Thermodynamic and Flow Analysis of an Indirect Injection Diesel Combustion Chamber by Modeling 851686

Two computer codes, zero and two-dimensional, were used to analyze thermodynamic efficiency and flow characteristics of a prechamber diesel engine. A thermodynamic model was developed and various experimental coefficients were calibrated by measurements performed on an actual automotive engine. Heat release in the prechamber and the main chamber was thus computed. This was found to improve as engine speed increases and to be highly sensitive to injection timing. The poor efficiency of an IDI diesel compared to that of a DI diesel can be explained especially by the high heat-transfer level in the prechamber. Passage loss at the transfer orifice is comparatively less and almost independent of load. Moreover, combustion timing, which is necessarily fairly late in the cycle, has only a small effect on overall losses. Under such conditions, assuming that the technological obstacle can be overcome and that the same combustion quality can be maintained, thermal insulation of the prechamber walls has the avantage of improving specific fuel consumption with almost no loss in filling efficiency.

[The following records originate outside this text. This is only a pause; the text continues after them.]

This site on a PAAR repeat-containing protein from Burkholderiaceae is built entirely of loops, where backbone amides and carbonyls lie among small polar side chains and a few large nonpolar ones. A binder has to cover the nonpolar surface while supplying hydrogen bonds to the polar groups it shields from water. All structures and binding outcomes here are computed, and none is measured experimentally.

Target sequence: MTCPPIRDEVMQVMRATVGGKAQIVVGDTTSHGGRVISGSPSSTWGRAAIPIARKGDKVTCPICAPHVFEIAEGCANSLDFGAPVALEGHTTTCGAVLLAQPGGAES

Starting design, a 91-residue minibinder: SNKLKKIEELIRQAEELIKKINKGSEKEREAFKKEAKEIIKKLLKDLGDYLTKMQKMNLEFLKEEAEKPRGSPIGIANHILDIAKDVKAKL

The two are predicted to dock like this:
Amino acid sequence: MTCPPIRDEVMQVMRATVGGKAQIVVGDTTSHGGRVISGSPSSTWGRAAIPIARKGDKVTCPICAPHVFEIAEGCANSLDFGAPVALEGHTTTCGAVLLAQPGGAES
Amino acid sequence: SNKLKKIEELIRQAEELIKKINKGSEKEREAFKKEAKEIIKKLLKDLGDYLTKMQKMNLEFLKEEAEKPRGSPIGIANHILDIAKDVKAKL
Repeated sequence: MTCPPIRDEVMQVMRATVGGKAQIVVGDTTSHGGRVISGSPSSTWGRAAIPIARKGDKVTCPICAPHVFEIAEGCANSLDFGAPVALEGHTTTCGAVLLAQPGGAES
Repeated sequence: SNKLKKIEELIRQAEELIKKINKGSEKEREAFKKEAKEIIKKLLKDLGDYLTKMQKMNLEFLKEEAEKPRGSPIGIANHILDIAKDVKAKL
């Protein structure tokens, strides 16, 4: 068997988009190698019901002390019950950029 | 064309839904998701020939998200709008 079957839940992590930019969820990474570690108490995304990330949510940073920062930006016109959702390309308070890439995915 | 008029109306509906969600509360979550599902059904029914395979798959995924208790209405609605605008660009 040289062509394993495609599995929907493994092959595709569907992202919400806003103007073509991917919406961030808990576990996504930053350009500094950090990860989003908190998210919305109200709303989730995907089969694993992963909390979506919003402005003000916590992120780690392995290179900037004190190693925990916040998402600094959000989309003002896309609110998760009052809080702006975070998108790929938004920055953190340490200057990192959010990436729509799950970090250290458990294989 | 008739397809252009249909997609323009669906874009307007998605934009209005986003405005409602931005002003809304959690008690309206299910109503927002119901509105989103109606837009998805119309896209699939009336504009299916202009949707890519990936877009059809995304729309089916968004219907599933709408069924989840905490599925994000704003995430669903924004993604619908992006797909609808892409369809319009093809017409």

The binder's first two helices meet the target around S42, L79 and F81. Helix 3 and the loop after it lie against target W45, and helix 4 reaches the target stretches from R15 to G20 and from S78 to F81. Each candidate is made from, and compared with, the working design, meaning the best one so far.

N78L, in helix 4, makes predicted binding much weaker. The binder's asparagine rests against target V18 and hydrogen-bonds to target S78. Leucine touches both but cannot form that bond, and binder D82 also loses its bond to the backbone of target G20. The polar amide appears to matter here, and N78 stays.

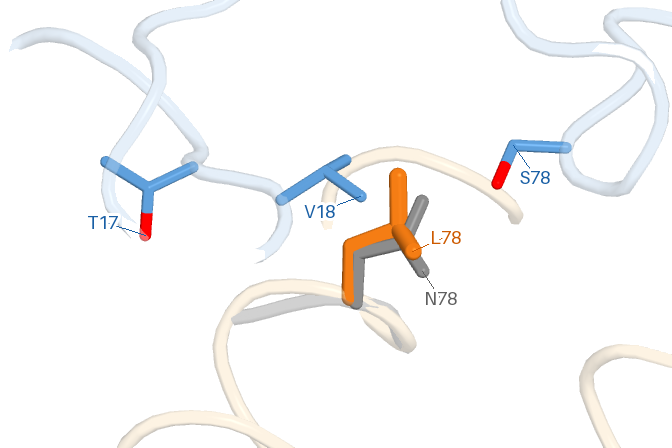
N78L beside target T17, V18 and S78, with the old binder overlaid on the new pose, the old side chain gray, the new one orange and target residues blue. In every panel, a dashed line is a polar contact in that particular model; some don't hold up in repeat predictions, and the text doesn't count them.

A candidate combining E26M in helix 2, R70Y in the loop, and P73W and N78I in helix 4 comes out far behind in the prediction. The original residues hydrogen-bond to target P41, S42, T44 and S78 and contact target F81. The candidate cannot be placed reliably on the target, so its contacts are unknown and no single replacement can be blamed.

However, since an increase in wall temperature would affect combustion, a two-dimensional code was used to analyse the air/fuel mixture formation process in the prechamber.

An unsteady swirling structure was revealed with a lifetime about five times greater during the compression phase than during expansion. These findings are supported by experimental published results. Injection simulation showed that the gaseous jet was entrained faster by the flow and that a fuel-rich zone was formed at the impingement point of the liquid spray. Thermal insulation of the prechamber walls was simulated by an appreciable increase in wall temperatures. Computing showed great heterogeneity of gas temperature characterized by the presence of high spatial temperature gradients in the swirl zone. However, despite the very great increase in mean gas temperature, there was almost no change in the aerodynamic structure and rotating velocity of the swirl.